Christian Kucklick, Chefredakteur von GEO, betrachtet die Digitalisierung und die Auswirkungen kurzweilig und dennoch sehr fundiert auf unterschiedliche Einflussebenen: globale, gesellschaftliche, institutionelle, zwischenmenschliche und letztlich die individuelle Ebene. Mir kam beim Lesen sofort das anschauliche Zwiebelmodell in den Sinn (siehe Foto).
Was mir besonders gut gefallen hat: Die Entwicklungen werden dargestellt und Vergleiche zu anderen Entwicklungssprüngen werden gezogen. Der Rote Faden im Tenor: es geht um ein gutes Miteinander von Mensch und Maschine. Und ja: Durch die Digitalisierung werden Macht-Verhältnisse verändert: Macht zwischen Mensch und Maschine, Macht in Beziehungen zum Beispiel Arzt – Patient oder Mitarbeiter – Führungskraft und Macht der Institutionen. Ressourcenorientiert und mit Wortspielen stellt Kucklick dar, was die Herausforderungen sein werden, wie zum Beispiel „Überall Auflösung aber keine Lösung.“ (S. 175) Was nützen all die Daten, wenn wir gar nicht wissen, wozu wir sie sammeln und was wir mit ihnen machen wollen. So erscheint es nur logisch, Daten als eine weitere Ressource zu betrachten, die es clever zu managen gilt. Die Extreme vermeiden, neue Balancen ausprobieren und die Chancen der Digitalisierung nutzen: sowohl für uns selbst ganz persönlich (zum Beispiel im Erkennen von eigenen Rhythmen und Krankheitsbildern) als auch in Beziehung zu unseren Mitmenschen. Digitalisierung als Chance uns selbst besser zu verstehen, indem wir uns durch soziale Medien mit anderen verbinden (oder verbunden fühlen). Letztlich bringt uns die Digitalisierung an die alles entscheidende Frage nach dem Sinn: Was macht uns Menschen aus? Wozu sind wir gut? Wozu wollen wir noch gelobt werden, wenn uns Maschinen in Zukunft immer mehr abnehmen?

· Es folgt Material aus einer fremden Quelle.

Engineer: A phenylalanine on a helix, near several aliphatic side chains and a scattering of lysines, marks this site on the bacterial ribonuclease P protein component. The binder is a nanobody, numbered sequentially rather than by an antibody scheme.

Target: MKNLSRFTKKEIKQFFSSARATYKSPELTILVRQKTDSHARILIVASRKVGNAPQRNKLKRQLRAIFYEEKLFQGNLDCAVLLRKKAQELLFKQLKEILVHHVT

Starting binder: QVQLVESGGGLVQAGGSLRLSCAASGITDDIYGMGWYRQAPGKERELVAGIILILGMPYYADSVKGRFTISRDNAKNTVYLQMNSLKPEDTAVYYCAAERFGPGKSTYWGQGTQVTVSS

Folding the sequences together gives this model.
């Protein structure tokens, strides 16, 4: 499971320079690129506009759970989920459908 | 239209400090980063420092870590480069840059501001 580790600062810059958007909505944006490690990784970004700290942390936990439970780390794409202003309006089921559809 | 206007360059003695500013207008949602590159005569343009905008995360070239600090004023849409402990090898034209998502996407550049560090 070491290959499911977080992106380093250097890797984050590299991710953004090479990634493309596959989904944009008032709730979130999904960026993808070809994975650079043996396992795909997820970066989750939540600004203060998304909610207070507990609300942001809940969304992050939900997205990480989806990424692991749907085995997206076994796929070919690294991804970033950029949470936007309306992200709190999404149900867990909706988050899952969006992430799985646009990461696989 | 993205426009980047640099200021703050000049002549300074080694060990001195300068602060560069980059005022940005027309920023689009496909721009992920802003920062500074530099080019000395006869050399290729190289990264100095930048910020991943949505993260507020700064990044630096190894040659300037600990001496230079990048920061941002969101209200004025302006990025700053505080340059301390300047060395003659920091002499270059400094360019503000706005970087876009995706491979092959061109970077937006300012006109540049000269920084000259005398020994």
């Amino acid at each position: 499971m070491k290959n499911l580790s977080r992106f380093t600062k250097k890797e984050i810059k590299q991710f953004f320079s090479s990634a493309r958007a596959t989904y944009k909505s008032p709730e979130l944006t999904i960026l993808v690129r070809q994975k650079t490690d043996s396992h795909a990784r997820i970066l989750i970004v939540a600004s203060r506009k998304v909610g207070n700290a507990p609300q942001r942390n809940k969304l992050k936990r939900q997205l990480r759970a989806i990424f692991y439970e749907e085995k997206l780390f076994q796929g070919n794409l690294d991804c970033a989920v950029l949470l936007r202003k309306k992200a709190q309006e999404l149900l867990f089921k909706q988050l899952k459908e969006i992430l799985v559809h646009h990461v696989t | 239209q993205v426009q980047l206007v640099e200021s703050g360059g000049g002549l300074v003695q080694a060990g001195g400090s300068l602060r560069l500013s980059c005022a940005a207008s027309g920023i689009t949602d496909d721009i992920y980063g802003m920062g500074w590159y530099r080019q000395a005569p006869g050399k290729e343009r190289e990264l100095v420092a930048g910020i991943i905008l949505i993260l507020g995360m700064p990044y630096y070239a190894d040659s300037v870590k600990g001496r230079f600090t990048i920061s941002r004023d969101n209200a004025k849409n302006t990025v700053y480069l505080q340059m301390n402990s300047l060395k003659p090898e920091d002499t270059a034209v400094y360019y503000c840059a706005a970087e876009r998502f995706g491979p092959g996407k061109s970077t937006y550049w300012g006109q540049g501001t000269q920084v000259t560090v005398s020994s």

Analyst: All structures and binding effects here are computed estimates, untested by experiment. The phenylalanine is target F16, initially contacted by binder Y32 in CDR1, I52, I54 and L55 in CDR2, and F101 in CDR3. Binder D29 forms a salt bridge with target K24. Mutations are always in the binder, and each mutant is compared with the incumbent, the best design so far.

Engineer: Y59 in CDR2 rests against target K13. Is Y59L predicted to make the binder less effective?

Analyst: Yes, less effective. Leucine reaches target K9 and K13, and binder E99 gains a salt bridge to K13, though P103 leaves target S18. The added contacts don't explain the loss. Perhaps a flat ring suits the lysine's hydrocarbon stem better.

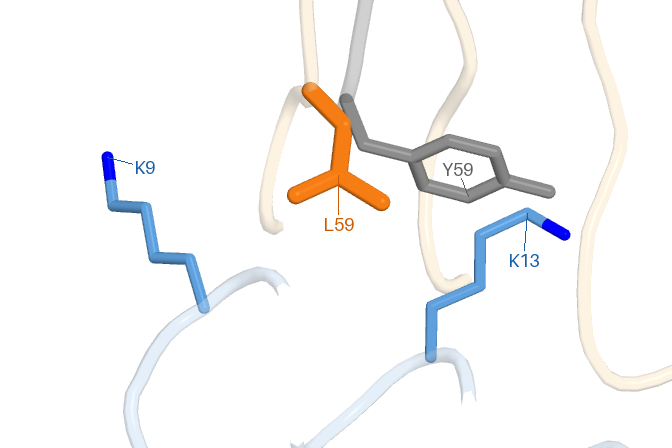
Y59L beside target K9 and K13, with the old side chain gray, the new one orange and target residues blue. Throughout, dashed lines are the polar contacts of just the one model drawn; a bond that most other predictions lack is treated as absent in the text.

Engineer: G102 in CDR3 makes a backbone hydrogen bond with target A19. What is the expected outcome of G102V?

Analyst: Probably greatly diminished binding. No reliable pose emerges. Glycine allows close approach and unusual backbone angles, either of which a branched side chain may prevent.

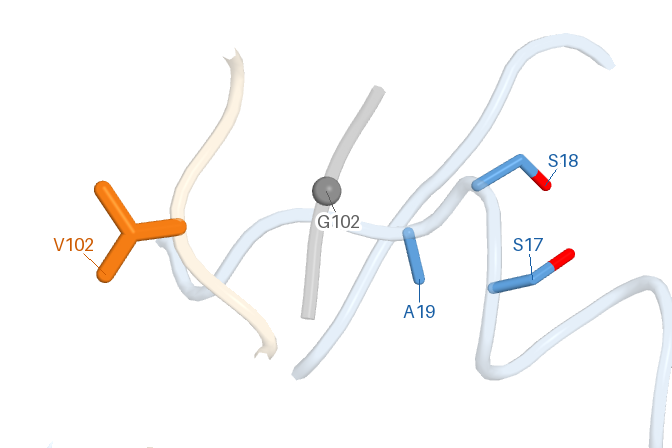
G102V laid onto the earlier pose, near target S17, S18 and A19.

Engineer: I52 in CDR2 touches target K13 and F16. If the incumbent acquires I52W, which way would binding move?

Für Menschen, die Checklisten und genaue Antworten suchen, ist dieses Buch nichts. Wenn Sie jedoch die digitale Entwicklung verstehen und einordnen möchten, dann werden Sie es genießen. Mein ganz persönliches Fazit nach der Lektüre und nach weiteren Denkschleifen auf diesem Thema: Digitalisierung ist ein Hype, weil sie schwer durchschaubau und verstehbar ist. Das ginge noch, doch die Beschleunigungsmöglichkeiten durch die Digitalisierung verschärfen die Unsicherheit. Letztlich haben wir immer Markt-, Produkt- und Kommunikationsentwicklungen gehabt – doch die Entwicklungszyklen waren länger.
Meines Erachtens zwingt uns die Digitalisierung mehr denn je, unsere Hausaufgaben zu machen – sowohl im Unternehmen als auch jeder für sich persönlich: Das Umfeld beobachten, eigene Stärken und Schwächen analysieren, Chancen und Risiken abgleichen, Schritte zur Weiterentwicklung definieren und umsetzen, die Mitmenschen mitnehmen, Beziehungen pflegen und vor allen Dingen sich Ziele setzen und klar haben, wozu ich da bin. Sinn als Kern der Ausrichtung und Entscheidungskriterium im Umgang mit Ressourcen und mit Daten. Dann macht Digitalisierung keine Angst, sondern Sinn.